### Listed entries
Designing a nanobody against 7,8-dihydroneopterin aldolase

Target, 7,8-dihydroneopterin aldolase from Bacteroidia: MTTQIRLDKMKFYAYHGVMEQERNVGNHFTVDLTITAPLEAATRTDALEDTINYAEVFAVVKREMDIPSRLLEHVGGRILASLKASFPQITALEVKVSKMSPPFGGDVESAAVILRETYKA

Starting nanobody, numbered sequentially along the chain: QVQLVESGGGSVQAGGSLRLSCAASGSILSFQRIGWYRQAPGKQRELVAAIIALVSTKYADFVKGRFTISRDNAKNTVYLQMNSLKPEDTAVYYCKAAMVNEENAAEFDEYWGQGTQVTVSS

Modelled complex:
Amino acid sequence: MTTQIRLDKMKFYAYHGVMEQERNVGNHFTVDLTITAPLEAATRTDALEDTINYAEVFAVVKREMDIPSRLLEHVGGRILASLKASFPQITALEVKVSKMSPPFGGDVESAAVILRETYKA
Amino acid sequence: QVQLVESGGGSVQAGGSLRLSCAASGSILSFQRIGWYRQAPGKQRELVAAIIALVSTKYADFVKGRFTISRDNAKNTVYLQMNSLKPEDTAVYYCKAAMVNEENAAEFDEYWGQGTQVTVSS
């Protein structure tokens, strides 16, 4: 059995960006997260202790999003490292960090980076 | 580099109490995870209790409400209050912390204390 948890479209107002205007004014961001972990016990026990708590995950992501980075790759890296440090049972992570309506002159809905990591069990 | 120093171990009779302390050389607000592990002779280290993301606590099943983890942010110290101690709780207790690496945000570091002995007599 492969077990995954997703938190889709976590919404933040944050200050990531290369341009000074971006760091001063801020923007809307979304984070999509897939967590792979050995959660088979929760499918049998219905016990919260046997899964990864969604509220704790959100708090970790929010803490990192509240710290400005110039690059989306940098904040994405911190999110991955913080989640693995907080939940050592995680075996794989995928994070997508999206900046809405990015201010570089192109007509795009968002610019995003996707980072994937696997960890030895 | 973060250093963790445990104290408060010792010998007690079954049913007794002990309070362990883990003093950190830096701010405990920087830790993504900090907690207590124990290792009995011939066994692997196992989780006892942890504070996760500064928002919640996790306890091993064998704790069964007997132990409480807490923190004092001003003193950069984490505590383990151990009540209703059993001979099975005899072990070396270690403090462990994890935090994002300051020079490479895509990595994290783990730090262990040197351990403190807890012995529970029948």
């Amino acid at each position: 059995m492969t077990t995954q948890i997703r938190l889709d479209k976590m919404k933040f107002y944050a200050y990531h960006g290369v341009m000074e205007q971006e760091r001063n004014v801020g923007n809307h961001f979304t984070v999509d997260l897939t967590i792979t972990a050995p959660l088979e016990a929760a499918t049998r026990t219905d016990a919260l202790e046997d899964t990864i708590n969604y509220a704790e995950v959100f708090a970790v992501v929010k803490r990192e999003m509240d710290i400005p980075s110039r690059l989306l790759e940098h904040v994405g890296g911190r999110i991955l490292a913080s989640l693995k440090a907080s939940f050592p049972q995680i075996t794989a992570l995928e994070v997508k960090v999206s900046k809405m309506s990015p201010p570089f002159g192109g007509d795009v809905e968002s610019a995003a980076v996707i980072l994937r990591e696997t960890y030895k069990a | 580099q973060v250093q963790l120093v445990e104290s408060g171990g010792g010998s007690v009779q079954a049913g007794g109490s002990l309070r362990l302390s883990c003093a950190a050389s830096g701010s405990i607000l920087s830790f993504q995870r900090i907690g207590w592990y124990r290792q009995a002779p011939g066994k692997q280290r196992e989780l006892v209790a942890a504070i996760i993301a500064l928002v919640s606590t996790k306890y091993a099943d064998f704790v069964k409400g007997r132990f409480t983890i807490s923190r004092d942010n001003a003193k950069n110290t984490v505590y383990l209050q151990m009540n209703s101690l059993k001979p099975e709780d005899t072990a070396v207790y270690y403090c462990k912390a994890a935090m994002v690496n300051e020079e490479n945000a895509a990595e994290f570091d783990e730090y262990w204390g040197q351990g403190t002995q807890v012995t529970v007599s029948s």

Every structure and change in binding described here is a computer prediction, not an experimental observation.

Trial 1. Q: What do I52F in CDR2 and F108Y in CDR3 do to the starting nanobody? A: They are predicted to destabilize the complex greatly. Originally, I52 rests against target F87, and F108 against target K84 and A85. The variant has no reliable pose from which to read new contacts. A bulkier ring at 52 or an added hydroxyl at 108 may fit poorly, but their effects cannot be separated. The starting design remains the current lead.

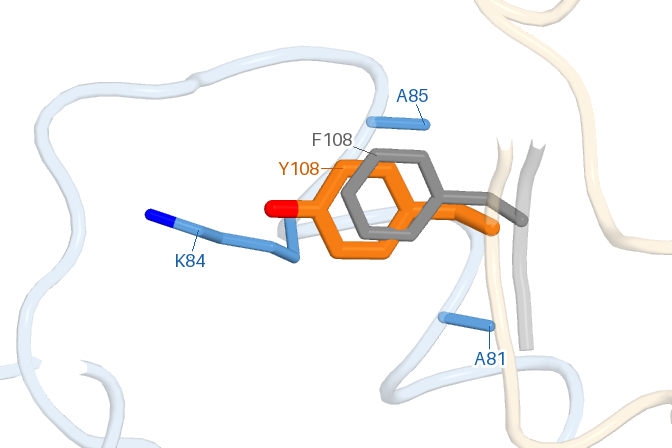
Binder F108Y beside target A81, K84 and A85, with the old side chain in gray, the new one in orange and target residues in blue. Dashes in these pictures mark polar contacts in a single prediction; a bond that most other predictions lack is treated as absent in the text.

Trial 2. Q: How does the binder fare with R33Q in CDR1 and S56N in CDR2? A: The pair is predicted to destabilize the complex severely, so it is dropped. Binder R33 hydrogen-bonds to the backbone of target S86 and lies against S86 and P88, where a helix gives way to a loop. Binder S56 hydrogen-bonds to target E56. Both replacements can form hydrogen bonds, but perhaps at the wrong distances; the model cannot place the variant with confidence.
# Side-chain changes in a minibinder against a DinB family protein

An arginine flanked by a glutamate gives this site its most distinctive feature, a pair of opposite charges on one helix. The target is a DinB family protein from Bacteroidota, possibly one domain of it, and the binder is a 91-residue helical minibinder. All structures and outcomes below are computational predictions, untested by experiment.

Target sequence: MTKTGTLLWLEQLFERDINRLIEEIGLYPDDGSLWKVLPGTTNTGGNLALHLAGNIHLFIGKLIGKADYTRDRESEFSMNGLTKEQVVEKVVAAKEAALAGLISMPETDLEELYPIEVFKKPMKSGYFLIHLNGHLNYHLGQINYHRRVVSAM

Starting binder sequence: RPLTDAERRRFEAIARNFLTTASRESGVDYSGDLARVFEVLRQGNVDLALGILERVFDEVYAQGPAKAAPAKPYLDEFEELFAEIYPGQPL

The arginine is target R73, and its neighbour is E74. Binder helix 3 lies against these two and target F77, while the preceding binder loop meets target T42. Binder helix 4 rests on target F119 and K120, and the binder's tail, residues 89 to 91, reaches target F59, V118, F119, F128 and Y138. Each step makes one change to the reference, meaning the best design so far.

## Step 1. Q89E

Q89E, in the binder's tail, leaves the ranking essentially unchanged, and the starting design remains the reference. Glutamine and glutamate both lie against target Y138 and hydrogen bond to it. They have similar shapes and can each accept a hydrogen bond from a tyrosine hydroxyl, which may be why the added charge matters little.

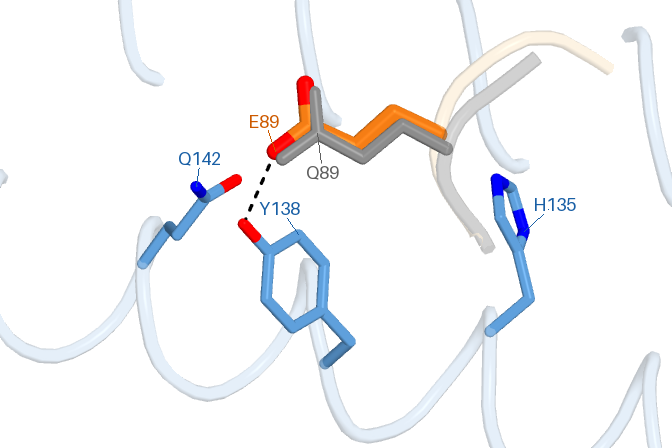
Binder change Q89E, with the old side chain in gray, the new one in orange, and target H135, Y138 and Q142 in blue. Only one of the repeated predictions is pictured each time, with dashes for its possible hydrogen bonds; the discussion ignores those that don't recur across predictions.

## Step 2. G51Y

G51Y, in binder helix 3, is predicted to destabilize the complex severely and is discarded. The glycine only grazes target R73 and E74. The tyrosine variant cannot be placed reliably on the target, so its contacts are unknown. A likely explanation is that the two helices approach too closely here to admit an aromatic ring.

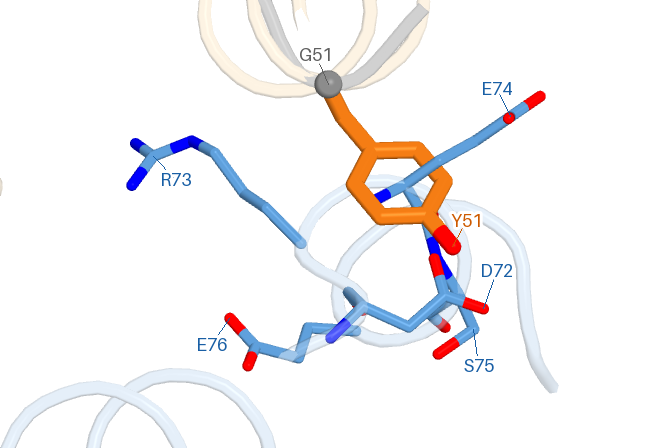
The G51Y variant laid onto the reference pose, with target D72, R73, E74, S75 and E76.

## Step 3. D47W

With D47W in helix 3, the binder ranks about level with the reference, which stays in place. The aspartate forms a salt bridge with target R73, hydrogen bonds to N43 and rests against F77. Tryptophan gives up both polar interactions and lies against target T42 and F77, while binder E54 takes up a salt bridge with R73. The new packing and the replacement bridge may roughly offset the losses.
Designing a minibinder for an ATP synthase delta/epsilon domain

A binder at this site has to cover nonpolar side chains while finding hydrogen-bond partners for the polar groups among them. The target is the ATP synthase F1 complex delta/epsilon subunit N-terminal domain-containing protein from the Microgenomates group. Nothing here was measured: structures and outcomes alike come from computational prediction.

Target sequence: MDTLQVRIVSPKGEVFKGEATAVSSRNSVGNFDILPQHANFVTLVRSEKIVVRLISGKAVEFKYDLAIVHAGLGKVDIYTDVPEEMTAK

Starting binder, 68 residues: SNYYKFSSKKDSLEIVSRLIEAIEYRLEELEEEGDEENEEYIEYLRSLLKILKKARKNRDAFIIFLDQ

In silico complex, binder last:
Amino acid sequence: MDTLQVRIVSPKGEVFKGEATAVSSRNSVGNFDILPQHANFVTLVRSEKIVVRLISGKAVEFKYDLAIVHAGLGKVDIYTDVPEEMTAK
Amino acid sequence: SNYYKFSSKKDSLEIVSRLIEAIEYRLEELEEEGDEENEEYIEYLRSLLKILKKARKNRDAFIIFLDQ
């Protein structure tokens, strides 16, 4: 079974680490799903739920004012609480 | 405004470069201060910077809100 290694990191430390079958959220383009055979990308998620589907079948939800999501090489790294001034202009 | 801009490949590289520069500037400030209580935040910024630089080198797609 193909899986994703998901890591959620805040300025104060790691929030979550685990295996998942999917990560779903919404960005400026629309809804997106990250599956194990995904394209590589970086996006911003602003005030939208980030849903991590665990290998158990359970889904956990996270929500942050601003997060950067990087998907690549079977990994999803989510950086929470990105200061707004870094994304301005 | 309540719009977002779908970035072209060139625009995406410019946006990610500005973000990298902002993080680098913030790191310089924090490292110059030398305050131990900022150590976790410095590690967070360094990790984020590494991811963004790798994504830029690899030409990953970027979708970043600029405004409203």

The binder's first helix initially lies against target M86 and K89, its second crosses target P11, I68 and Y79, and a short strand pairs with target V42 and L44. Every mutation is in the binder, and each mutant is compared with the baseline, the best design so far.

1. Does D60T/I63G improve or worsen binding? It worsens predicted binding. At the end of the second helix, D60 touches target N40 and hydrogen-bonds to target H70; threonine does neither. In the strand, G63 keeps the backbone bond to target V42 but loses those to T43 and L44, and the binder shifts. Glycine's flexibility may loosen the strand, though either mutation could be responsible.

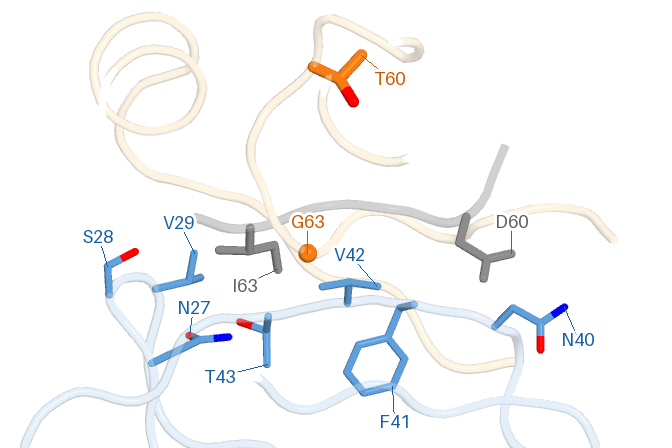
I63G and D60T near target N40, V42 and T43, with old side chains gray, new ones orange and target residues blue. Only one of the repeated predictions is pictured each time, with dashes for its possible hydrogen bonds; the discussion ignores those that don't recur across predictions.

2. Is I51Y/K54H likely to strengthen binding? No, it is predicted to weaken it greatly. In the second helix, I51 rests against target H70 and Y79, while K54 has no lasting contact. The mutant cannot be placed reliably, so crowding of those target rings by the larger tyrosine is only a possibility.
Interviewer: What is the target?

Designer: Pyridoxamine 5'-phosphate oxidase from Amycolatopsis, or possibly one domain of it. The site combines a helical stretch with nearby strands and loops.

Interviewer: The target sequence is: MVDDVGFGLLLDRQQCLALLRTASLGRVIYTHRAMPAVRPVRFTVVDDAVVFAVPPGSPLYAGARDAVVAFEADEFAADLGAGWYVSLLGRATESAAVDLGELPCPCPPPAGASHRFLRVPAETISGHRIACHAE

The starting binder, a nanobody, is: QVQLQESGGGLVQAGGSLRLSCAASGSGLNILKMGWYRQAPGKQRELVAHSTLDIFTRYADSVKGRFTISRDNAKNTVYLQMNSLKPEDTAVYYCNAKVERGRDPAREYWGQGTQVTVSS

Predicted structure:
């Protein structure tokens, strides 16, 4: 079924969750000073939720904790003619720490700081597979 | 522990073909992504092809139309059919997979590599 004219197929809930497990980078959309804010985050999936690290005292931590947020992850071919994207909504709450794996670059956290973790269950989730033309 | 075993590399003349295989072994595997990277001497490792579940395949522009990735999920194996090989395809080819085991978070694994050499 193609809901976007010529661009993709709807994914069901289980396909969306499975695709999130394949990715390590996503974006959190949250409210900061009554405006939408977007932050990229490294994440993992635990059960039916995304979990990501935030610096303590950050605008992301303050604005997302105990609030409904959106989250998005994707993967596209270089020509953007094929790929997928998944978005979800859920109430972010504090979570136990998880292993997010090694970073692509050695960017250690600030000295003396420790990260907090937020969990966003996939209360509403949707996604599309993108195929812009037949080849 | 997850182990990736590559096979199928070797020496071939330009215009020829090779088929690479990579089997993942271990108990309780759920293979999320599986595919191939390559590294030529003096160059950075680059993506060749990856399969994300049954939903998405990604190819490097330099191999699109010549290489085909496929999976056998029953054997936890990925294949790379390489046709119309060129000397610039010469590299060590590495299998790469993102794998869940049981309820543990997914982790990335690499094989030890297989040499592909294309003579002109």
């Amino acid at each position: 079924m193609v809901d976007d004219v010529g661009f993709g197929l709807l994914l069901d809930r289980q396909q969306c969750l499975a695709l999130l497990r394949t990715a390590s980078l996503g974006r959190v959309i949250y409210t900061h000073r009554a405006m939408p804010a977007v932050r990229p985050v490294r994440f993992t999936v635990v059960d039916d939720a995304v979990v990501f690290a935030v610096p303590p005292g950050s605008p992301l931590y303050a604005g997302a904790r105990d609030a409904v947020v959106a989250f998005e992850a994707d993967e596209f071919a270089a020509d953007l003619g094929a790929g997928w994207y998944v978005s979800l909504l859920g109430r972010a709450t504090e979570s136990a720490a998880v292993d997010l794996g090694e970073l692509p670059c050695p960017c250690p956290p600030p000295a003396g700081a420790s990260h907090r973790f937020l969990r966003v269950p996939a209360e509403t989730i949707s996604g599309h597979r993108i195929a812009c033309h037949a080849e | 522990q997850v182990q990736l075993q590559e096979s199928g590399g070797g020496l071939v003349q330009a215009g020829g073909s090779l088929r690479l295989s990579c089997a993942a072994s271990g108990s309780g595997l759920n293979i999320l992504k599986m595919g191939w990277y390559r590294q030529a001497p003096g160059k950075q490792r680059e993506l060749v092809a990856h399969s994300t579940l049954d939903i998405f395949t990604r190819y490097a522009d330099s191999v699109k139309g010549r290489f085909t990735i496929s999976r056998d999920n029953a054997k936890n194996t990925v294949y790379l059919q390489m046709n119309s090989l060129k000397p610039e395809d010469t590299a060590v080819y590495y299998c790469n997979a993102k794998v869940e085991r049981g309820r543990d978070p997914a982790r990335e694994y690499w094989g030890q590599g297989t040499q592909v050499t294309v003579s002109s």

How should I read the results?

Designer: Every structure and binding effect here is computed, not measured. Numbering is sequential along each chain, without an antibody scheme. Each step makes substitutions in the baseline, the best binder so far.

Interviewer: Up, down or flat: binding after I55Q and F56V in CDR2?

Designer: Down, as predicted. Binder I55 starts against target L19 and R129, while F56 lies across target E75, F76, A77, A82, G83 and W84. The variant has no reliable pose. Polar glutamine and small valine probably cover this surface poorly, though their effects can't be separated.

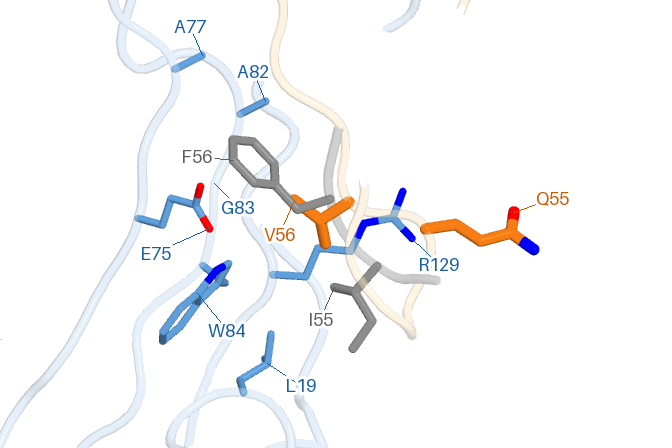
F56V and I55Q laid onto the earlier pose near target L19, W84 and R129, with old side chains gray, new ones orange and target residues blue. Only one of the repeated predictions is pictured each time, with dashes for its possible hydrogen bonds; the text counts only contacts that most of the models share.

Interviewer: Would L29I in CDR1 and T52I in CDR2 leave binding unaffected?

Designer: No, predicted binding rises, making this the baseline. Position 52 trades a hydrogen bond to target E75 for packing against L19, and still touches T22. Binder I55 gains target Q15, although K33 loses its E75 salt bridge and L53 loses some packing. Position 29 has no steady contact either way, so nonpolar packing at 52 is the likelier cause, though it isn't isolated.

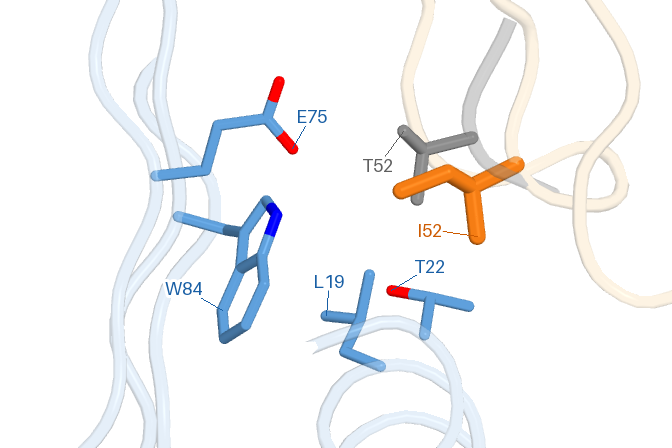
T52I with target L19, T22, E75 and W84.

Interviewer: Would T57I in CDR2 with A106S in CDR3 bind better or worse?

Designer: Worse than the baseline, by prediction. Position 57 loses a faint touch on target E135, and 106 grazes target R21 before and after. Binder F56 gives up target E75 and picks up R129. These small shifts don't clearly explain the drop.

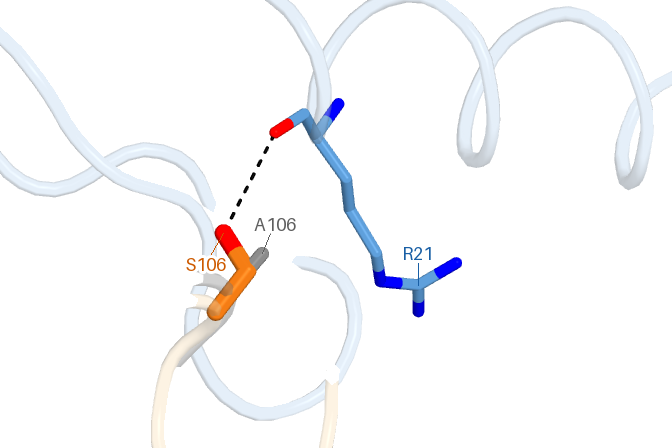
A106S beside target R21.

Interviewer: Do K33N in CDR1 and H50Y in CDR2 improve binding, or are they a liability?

### Problem
Reproduce, character for character, only the lines of the preceding data that start at the line with "With D47W in" and end at the line with "Designing a minibinder", both included.

### Answer section
With D47W in helix 3, the binder ranks about level with the reference, which stays in place. The aspartate forms a salt bridge with target R73, hydrogen bonds to N43 and rests against F77. Tryptophan gives up both polar interactions and lies against target T42 and F77, while binder E54 takes up a salt bridge with R73. The new packing and the replacement bridge may roughly offset the losses.
Designing a minibinder for an ATP synthase delta/epsilon domain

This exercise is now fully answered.